Judge Training /Contest Scoring

Tony Stillman tony at radiosouthrc.com
Fri Apr 16 12:05:46 AKDT 2004


Dave:

Well stated....  GOOD judging is something you have to work at!  I know from my work on the judging statistics that I am not as good as some others.....Time to put more effort into it!

Tony Stillman
Radio South
3702 N. Pace Blvd.
Pensacola, FL 32505
1-800-962-7802
www.radiosouthrc.com
  ----- Original Message ----- 
  From: David Lockhart 
  To: discussion at nsrca.org 
  Sent: Friday, April 16, 2004 10:14 AM
  Subject: Re: Judge Training /Contest Scoring


  Whether flashcards, fingers, scoring paddles (with or without clothespins), verbal communication, writing on a piece of paper, or an electronic assistant are used - I think an issue that still remains is that no one will be proficient with a system they have not practiced with.  It is a very rare judge that is capable of communicating a score to a scribe or documenting a score by other means without missing a single second of the flight - especially with no practice to develop proficiency.  Just watch the judges at the next contest - no matter what system is being used.

  Judging is a very complex task requiring -
  - substantial knowledge of the basic elements of all maneuvers and the specific downgrades for some specific maneuvers and the application for that knowledge needs to be real time,
  - documenting the score without missing any of the flight,
  - knowing the schedule and the elements of the maneuvers being flown so that wrong maneuvers don't get scored (scored zero, actually) and maneuvers with elements missing are appropriately downgraded (including zero if needed).

  For the first item, judging seminars help by forcing use to read the rules and study maneuvers and downgrades.  For the second item, I can't remember the last time I saw a seasoned judge or flier practice judging with a scribe (outside of warmup flights at NATS/TS) - same the times a seasoned pattern guy sits down with a pattern newbie to work them through the judging process.  For the third item, I spend a lot of time coaching/critiquing flights every year - I think it helps with judging as I usually know every schedule by heart by mid-season.  But none of these are the same as real practice judging or contest judging.

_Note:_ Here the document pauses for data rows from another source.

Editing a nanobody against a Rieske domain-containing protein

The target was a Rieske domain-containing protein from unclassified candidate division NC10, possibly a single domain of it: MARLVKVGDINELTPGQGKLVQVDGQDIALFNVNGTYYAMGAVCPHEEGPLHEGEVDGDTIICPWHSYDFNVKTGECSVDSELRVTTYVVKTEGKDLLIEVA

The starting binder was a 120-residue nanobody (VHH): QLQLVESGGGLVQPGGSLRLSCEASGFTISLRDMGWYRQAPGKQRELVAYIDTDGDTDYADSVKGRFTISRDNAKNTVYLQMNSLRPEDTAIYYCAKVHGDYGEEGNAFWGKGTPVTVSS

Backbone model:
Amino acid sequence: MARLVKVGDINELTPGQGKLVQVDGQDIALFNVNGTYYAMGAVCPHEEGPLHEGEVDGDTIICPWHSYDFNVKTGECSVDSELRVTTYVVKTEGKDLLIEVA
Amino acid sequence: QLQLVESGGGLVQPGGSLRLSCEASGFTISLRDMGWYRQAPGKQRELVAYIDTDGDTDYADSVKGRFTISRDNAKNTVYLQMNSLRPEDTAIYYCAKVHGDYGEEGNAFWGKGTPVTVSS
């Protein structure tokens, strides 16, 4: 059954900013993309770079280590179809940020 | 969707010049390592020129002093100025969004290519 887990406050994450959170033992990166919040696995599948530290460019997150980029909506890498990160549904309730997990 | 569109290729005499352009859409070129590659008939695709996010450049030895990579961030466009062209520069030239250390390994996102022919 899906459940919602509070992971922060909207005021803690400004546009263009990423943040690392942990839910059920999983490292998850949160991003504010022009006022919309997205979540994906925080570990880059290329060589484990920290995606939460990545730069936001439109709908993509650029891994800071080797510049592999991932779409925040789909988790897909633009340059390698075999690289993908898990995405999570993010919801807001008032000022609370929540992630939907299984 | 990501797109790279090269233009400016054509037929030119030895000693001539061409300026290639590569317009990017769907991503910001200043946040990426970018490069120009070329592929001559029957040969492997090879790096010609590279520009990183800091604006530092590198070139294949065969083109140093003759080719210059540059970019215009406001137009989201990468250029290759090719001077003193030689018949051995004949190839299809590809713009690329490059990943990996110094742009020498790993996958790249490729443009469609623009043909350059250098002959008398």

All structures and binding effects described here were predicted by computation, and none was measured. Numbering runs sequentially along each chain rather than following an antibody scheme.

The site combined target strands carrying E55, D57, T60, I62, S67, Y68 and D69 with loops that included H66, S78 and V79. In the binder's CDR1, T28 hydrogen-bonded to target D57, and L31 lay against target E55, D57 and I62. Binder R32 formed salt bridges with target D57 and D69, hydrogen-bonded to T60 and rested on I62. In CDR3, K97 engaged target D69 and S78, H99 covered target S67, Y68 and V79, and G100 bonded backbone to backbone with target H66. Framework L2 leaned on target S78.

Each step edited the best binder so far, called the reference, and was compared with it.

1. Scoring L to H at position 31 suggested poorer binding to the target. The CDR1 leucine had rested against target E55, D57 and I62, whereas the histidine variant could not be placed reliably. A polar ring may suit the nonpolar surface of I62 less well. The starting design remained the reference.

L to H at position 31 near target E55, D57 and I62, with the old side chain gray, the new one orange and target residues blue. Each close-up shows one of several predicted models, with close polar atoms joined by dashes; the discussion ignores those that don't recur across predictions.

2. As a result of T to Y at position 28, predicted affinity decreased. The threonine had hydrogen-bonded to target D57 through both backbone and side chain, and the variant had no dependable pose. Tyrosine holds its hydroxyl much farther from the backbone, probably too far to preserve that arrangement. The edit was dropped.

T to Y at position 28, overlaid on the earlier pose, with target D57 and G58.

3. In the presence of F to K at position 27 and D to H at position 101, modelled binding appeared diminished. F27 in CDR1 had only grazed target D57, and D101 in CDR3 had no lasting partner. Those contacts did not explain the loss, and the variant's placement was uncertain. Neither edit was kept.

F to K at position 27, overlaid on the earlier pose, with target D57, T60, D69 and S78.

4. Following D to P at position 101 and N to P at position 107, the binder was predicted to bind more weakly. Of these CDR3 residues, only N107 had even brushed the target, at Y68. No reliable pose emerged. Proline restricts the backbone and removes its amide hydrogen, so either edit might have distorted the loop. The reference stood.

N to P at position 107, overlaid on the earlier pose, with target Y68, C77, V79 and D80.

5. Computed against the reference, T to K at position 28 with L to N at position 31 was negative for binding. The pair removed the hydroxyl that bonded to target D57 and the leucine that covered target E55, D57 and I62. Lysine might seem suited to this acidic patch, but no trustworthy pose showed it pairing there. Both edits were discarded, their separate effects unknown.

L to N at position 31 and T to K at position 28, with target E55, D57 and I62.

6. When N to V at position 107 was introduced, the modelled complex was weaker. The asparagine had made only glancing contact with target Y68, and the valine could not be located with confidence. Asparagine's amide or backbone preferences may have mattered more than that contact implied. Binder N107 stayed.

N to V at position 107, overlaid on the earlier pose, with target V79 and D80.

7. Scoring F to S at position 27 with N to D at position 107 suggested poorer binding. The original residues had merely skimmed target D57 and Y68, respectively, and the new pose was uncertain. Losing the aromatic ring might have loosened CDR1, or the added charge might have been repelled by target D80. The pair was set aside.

  We all put in many practice flights to improve our flying every year.  And we spend substantial time flying in contests.  Only a fraction of the time we spend flying in contests do we spend judging (3 rounds average at each of maybe an average of 5 contests?) - and how many of us practice judging outside of a contest (including the scoring/documentation system)?    I've been regularly judging at contests for almost 20 years - and that experience helps, but in a given year, I might spend about 5-10% of my time on judging and the rest is flying (I do fly a lot).  I tend to think my flying would not look too good if I only burnt 10% of the fuel.

  Regards,

  Dave Lockhart
  DaveL322 at comcast.net

    ----- Original Message ----- 
    From: Patternrules at aol.com 
    To: discussion at nsrca.org 
    Sent: Friday, April 16, 2004 9:30 AM
    Subject: Re: Judge Training /Contest Scoring


     Tony & Dean maybe your closer than you think, really if you think about it you only need a 2 button system as AMA uses 1/2 point increments say the right button every time you push it deducts 1/2 point the left button would be as an "enter" which would then go to the next maneuver, could even be programed to input the contestant # by the same method say push enter button 3 times for a new contestant, for FAI the program would detect that the pilot # is FAI and would use 1 point increments.